Спокойный, рассудительный тон спиннингиста пришелся по душе старшему сержанту. И он охотно ответил незнакомцу, что служит в милиции.
— А, ну тогда должен ты знать Николая Леонтьевича Кузнецова.
— Его у нас все знают, — с гордостью ответил старший сержант. — Это такой человек...
— Ну, допустим, какой он человек, я тоже немного знаю...
Клева все не было, и они разговорились.
— Когда война кончилась, — рассказывал спиннингист, — я был секретарем горкома партии. Может, слышал такого, Татарников моя фамилия, Антон Степанович. Сижу как-то в кабинете, почту читаю, отвечаю на телефонные звонки: И вот стук в дверь. Сначала, правда, я слышал шаги по коридору и стук палки. Не иначе, думаю, инвалид какой-то идет. Много их тогда приходило: у кого жилья нет, кто своих разыскивает, а были и такие, которые за грудки брали. Давай, мол, мне хлеба и крупы, я здоровье на фронте потерял. А где взять? Все разрушено, хлебозавод еще не пущен, столовые не работали. Да и магазины в Сталинграде можно было по пальцам пересчитать...
Антон Степанович переложил спиннинг на другой камень, сел поудобнее и продолжал:
— Смотрю, входит высокий, худощавый, в помятой шинели капитан. Глаза воспалены, сам какой-то бледный, в руках клюшка. Не дожидаясь приглашения, сел. «Я, — говорит, — полмесяца назад из госпиталя приехал. Разыскал семью, оборудовал подвал, живу ничего. Но вот беда. До войны работал на «Красном Октябре», слесарил. Пошел туда. Но там сейчас все переменилось, завод еще не пущен на полную мощь. А без работы не могу». — «Вы коммунист?» — опрашиваю. «Да», — отвечает. И кладет передо мной партийный билет. — «А еще документы есть какие с собой?» — «Есть», — отвечает и кладет на стол справку из госпиталя, военный билет и орденскую книжку. В общем, вытряхнул все, что было в кармане гимнастерки. Разворачиваю каждый документ, читаю, а сам думаю: «И куда же тебя я пристрою, Николай Леонтьевич Кузнецов. Все же Герой Советского Союза, командир батальона». Что сказать, не знаю.

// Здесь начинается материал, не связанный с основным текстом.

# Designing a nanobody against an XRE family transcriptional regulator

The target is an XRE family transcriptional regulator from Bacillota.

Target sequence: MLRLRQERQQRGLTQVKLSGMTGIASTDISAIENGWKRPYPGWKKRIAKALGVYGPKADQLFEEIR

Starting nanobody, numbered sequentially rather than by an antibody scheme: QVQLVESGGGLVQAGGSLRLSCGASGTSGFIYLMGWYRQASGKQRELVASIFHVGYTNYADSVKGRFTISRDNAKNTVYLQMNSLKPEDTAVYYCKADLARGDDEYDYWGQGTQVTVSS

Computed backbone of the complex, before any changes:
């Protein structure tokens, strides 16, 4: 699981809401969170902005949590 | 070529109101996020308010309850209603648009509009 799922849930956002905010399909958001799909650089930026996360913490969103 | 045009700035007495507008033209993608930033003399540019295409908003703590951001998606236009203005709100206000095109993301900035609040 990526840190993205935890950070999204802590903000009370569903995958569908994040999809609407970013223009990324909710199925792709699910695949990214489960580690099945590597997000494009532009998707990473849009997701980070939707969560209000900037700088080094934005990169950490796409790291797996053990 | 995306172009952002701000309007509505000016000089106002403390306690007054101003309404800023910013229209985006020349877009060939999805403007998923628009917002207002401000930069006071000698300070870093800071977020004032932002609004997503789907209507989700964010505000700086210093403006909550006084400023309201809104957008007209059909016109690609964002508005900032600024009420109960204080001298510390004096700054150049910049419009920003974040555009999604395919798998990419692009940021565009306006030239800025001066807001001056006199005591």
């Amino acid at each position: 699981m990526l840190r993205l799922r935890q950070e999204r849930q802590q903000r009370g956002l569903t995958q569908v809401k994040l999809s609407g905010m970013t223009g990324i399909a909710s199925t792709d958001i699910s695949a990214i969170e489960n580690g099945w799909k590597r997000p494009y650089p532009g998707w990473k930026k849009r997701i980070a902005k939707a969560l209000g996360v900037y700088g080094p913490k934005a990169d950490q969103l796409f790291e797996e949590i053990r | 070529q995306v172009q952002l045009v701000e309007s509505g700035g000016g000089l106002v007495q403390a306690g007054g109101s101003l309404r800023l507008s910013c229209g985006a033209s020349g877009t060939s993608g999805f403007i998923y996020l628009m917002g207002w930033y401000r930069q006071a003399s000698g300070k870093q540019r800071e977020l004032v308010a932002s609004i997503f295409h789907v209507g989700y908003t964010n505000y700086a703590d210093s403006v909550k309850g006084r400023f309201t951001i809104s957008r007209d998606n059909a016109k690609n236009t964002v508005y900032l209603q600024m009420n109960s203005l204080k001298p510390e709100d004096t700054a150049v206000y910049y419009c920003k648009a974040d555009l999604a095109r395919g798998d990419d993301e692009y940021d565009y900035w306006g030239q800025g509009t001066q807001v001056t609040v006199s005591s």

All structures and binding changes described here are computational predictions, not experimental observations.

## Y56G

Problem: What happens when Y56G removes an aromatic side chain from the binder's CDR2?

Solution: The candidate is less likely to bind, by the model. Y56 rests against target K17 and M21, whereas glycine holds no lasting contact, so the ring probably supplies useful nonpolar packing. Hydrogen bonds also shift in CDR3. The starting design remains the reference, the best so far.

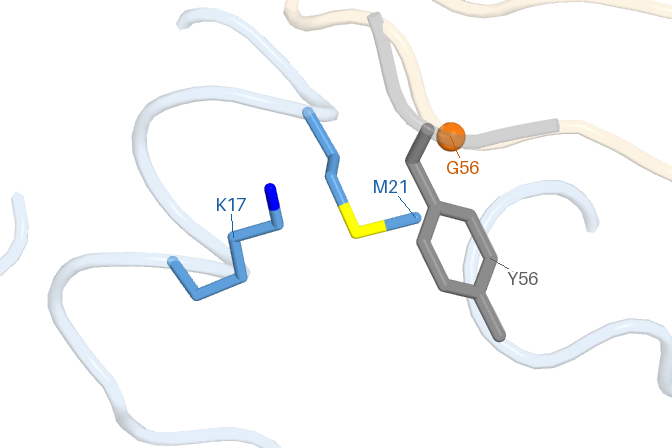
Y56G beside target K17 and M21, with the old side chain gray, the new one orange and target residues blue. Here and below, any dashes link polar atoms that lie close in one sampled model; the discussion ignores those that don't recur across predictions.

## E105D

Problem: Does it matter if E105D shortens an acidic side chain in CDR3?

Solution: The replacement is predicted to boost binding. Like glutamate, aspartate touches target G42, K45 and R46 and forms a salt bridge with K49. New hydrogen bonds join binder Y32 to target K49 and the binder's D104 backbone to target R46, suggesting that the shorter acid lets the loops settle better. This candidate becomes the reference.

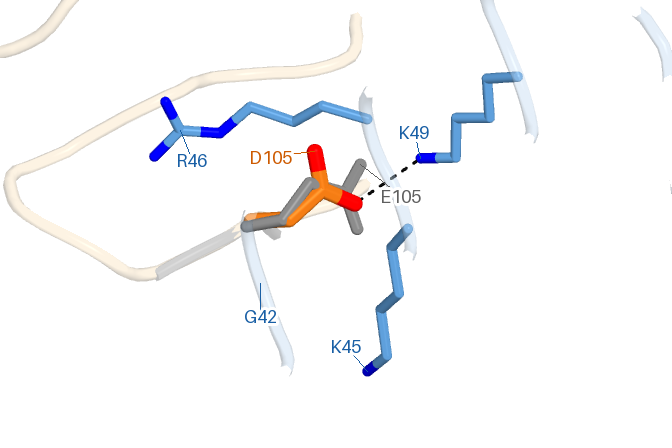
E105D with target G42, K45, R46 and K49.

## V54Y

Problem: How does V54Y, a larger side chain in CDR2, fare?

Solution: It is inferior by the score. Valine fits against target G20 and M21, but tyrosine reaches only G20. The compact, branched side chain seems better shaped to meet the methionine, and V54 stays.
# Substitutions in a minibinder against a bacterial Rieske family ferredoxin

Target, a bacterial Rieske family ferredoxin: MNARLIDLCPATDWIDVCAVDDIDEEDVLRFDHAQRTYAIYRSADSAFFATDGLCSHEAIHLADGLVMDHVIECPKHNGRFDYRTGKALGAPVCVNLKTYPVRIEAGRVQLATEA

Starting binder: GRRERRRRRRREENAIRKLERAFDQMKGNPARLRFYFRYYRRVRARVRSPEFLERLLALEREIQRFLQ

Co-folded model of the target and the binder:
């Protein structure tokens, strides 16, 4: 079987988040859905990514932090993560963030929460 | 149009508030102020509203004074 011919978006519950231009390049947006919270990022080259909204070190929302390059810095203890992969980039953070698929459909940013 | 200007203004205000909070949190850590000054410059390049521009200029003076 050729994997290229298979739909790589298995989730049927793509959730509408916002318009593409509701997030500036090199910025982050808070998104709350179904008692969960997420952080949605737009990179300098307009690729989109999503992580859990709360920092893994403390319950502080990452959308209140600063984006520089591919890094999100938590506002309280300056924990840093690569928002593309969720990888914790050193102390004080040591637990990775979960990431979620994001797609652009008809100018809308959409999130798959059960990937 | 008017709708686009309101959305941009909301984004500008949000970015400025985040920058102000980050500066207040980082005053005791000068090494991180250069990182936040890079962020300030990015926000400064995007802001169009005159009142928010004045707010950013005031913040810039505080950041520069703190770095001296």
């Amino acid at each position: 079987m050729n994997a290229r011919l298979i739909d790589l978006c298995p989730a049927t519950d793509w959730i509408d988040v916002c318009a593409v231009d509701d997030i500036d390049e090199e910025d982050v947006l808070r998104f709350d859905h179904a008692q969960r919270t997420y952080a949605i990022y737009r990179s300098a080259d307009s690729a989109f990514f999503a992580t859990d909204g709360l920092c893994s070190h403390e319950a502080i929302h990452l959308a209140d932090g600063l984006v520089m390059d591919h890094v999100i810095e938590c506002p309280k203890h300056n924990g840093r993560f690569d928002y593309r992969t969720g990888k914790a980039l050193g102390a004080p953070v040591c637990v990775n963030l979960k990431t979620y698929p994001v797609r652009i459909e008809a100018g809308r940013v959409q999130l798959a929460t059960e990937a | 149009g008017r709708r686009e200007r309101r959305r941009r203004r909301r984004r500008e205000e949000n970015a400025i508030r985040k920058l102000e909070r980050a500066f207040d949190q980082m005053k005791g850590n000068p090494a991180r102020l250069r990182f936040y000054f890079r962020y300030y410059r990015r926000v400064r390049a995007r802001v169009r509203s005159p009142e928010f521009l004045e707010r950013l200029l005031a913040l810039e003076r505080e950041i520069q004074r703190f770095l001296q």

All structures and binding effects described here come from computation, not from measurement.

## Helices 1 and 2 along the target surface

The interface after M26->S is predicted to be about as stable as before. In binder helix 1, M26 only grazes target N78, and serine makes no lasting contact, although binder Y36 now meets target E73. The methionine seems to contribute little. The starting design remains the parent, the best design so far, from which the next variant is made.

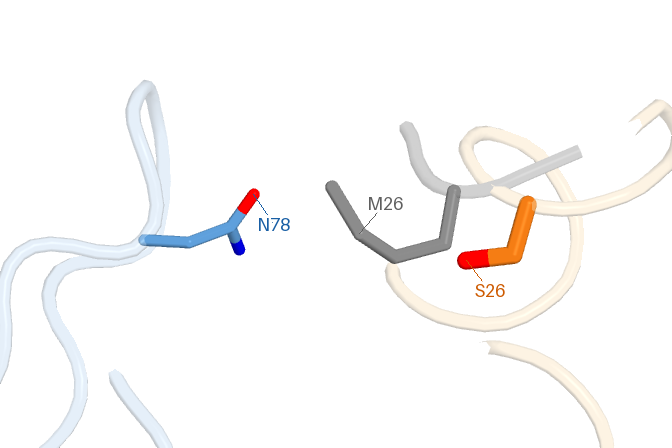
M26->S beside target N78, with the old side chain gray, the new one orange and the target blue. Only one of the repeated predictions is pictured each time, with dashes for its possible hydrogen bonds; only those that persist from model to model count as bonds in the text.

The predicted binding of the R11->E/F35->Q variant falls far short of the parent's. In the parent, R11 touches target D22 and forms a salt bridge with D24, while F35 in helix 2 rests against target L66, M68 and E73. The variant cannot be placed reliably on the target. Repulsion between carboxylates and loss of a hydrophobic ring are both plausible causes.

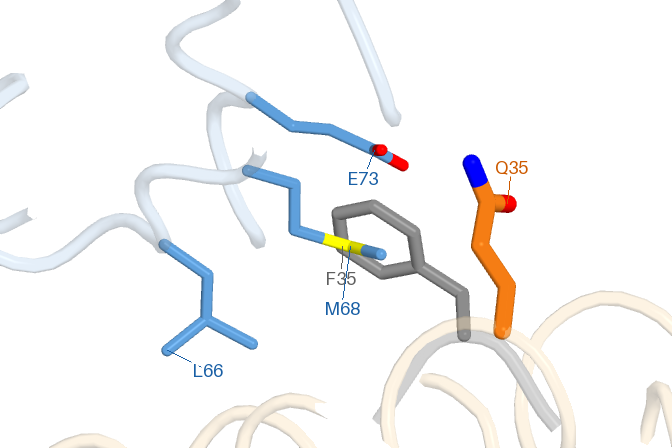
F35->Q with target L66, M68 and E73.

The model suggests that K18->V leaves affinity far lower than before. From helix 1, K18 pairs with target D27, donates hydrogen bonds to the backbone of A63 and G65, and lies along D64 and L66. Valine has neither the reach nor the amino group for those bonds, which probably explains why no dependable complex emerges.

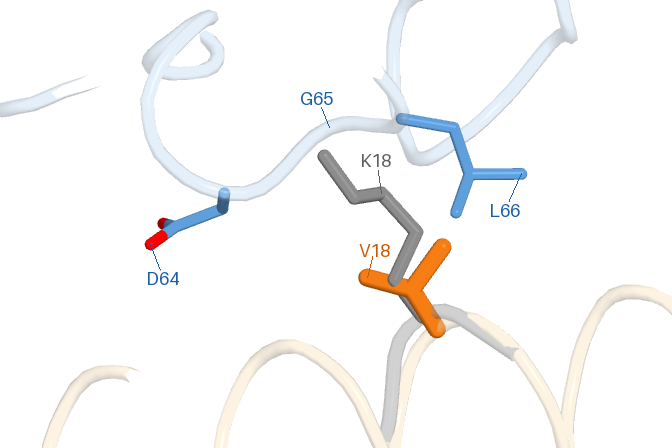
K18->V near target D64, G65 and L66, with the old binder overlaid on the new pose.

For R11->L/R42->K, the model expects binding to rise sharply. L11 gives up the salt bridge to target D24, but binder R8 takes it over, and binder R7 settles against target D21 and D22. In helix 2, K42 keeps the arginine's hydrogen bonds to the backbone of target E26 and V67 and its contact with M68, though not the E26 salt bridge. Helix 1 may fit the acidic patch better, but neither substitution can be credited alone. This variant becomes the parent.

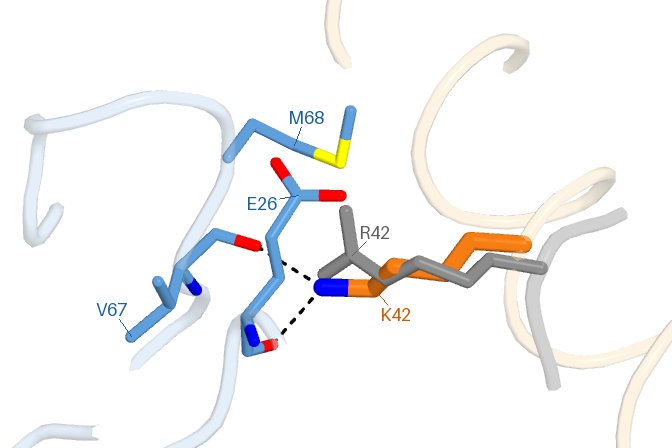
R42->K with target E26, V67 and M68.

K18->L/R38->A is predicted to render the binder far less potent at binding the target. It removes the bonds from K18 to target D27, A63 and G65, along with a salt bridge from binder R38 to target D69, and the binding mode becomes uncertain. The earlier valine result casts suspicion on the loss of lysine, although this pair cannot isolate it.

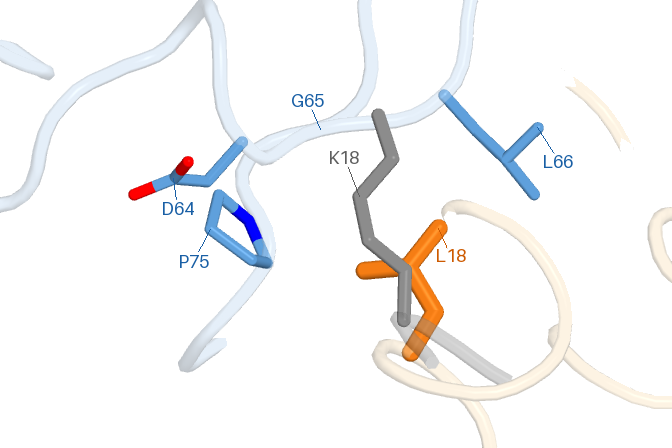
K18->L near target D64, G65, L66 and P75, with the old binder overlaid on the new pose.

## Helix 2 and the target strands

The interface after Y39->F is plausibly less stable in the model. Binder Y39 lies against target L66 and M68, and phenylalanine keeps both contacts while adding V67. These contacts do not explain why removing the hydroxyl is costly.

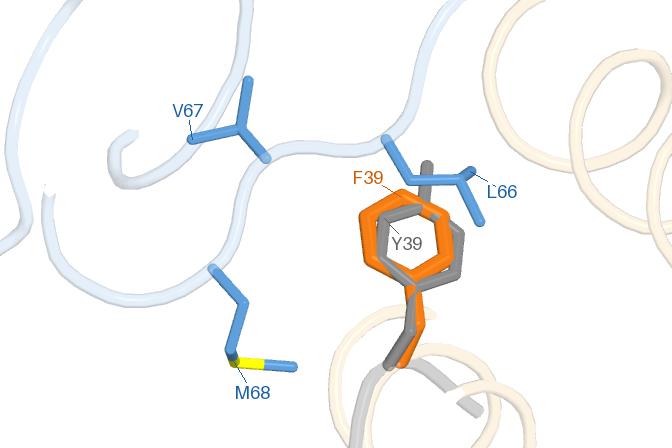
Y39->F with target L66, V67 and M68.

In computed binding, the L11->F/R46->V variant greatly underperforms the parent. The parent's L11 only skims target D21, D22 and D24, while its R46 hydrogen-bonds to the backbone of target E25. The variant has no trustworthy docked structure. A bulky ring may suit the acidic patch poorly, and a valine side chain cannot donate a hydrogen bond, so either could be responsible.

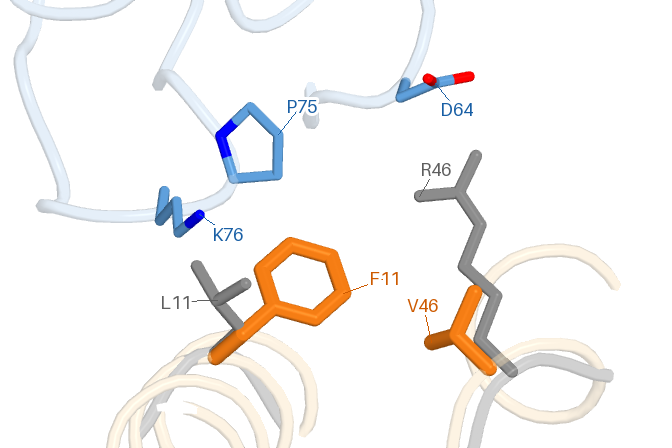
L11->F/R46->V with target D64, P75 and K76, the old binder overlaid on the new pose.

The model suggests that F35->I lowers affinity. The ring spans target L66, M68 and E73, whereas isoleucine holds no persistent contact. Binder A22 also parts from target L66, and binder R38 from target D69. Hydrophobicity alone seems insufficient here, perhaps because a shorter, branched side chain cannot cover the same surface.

И вдруг ни с того, ни с сего Кузнецов говорит: «Было это за Одером. Трижды я переправлялся через эту чертову реку. И каждый раз меня выручал пулеметчик Коля. Я так фамилии его и не узнал. Пришел он с пополнением и сразу в бой. Лучшего пулеметчика я не встречал. Диву давался, как он мог на лодке, в такой свистопляске прицельно стрелять. Ну, это так, между прочим. На третий день утром не успели мы закрепиться на небольшом плацдарме, как немец пустил танки с десантом, мотопехоту. Началось столпотворение. Три раза пытались спихнуть нас фашисты в реку...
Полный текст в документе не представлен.